* [SOURCE DATA]
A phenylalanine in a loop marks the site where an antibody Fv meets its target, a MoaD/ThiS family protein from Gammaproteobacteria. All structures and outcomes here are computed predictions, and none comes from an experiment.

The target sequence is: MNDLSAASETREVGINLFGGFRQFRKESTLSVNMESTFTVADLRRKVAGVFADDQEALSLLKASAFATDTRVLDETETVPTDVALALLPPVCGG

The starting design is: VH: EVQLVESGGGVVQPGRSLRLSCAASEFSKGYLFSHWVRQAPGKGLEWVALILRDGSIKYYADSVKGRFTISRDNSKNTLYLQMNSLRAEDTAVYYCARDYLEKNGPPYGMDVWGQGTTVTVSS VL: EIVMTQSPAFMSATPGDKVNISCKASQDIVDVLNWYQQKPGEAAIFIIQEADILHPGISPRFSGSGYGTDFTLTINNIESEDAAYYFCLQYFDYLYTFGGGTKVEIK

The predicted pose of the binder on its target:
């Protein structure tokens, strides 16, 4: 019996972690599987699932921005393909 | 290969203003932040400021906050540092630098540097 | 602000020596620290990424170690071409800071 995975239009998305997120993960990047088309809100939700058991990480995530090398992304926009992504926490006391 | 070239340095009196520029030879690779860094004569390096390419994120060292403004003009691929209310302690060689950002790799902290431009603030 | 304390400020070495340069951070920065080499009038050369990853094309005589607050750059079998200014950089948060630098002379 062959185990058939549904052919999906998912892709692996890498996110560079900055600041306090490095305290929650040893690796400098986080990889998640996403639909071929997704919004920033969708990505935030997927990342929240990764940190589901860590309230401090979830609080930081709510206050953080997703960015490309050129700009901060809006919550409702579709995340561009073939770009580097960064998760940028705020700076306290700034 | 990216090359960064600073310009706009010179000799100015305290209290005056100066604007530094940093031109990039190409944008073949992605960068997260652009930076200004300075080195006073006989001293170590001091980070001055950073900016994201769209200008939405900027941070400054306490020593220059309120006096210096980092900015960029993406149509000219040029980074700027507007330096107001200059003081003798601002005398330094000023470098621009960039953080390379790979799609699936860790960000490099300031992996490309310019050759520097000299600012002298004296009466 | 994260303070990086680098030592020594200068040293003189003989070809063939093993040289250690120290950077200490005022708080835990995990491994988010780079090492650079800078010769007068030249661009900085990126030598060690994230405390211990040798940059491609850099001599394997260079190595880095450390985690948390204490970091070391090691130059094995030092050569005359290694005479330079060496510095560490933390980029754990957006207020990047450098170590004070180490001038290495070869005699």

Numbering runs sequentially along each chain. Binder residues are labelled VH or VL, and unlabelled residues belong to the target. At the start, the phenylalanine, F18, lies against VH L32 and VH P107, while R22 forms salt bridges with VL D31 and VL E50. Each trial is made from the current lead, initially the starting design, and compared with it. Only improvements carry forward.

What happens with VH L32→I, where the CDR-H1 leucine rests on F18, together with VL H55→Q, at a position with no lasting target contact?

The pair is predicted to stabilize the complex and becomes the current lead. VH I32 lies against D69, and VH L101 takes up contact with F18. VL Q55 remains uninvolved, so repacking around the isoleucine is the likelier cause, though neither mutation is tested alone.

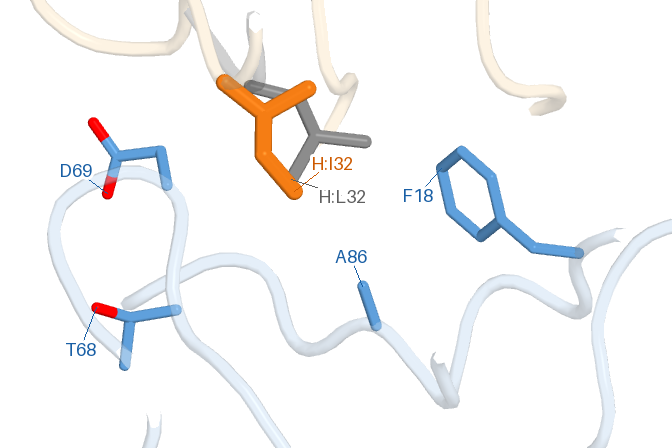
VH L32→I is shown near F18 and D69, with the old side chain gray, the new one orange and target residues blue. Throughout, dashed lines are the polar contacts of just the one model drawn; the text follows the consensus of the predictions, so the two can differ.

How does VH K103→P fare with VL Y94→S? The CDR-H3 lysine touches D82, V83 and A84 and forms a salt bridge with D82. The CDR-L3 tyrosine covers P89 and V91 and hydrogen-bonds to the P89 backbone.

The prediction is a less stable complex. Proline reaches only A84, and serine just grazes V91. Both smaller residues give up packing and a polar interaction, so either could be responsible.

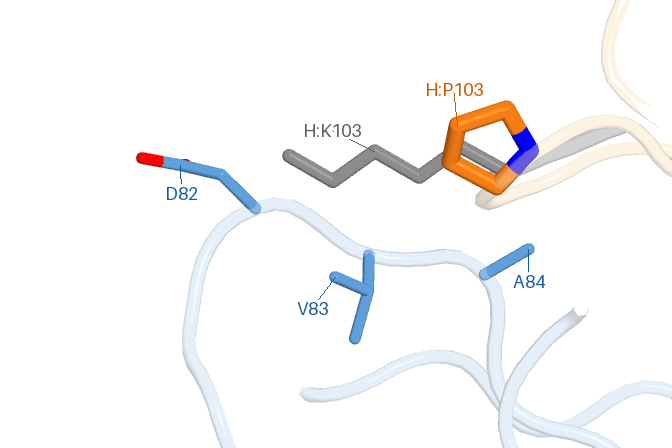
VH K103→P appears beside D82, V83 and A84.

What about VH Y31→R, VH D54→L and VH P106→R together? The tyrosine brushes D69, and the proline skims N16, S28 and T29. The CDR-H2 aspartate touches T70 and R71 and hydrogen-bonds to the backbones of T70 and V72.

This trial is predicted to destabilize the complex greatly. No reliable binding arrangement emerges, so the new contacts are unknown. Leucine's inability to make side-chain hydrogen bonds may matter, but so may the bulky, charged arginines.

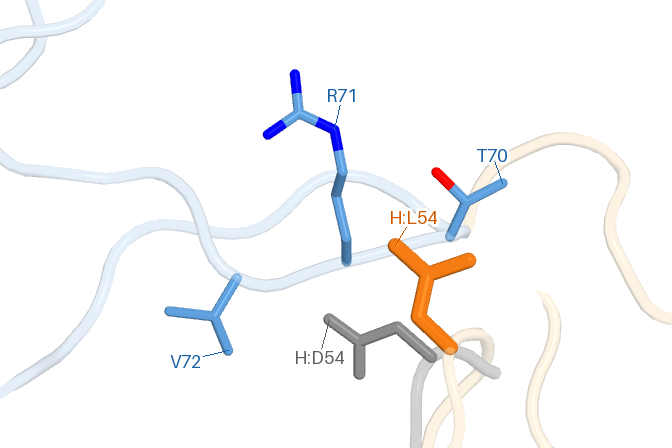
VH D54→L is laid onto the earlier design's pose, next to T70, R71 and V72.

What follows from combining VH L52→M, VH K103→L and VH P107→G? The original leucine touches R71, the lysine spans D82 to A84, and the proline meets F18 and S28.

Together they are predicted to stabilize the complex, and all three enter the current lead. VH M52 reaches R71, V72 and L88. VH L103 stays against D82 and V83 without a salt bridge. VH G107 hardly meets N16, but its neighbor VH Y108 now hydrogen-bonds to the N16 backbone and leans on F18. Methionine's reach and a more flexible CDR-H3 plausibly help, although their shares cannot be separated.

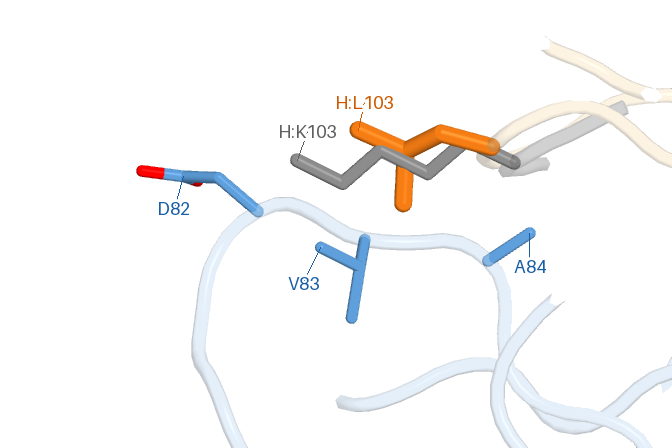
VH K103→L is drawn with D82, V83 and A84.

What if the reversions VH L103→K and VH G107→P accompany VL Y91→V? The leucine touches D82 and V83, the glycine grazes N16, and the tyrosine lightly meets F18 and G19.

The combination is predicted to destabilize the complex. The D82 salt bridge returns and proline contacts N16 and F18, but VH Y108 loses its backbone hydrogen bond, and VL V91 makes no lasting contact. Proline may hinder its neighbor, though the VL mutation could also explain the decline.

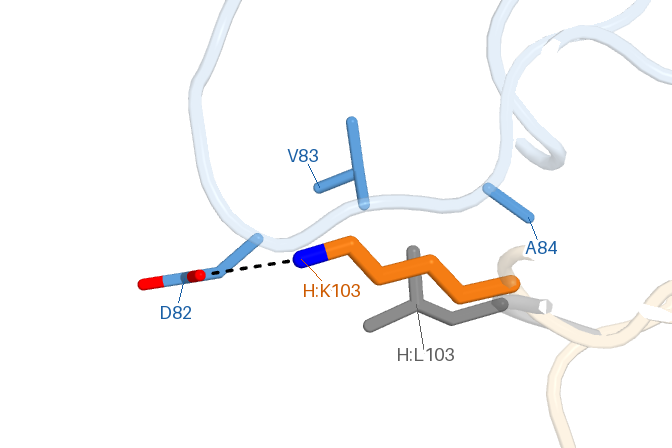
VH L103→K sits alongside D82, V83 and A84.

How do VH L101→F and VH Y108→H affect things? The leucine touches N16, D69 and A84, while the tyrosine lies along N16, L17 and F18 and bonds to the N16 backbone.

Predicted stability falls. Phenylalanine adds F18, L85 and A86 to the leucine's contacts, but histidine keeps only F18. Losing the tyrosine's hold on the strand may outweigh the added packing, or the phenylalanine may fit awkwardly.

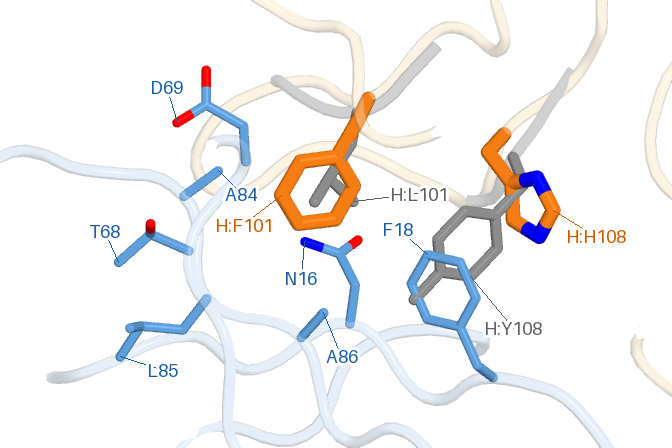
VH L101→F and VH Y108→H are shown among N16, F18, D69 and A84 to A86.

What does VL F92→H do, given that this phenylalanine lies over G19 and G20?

* [WHAT NEEDS TO BE DONE] Each line from the first line of the entries up to and including the line containing "The target sequence" should be transcribed exactly, with all other lines left out.

* [SOLUTION]
A phenylalanine in a loop marks the site where an antibody Fv meets its target, a MoaD/ThiS family protein from Gammaproteobacteria. All structures and outcomes here are computed predictions, and none comes from an experiment.

The target sequence is: MNDLSAASETREVGINLFGGFRQFRKESTLSVNMESTFTVADLRRKVAGVFADDQEALSLLKASAFATDTRVLDETETVPTDVALALLPPVCGG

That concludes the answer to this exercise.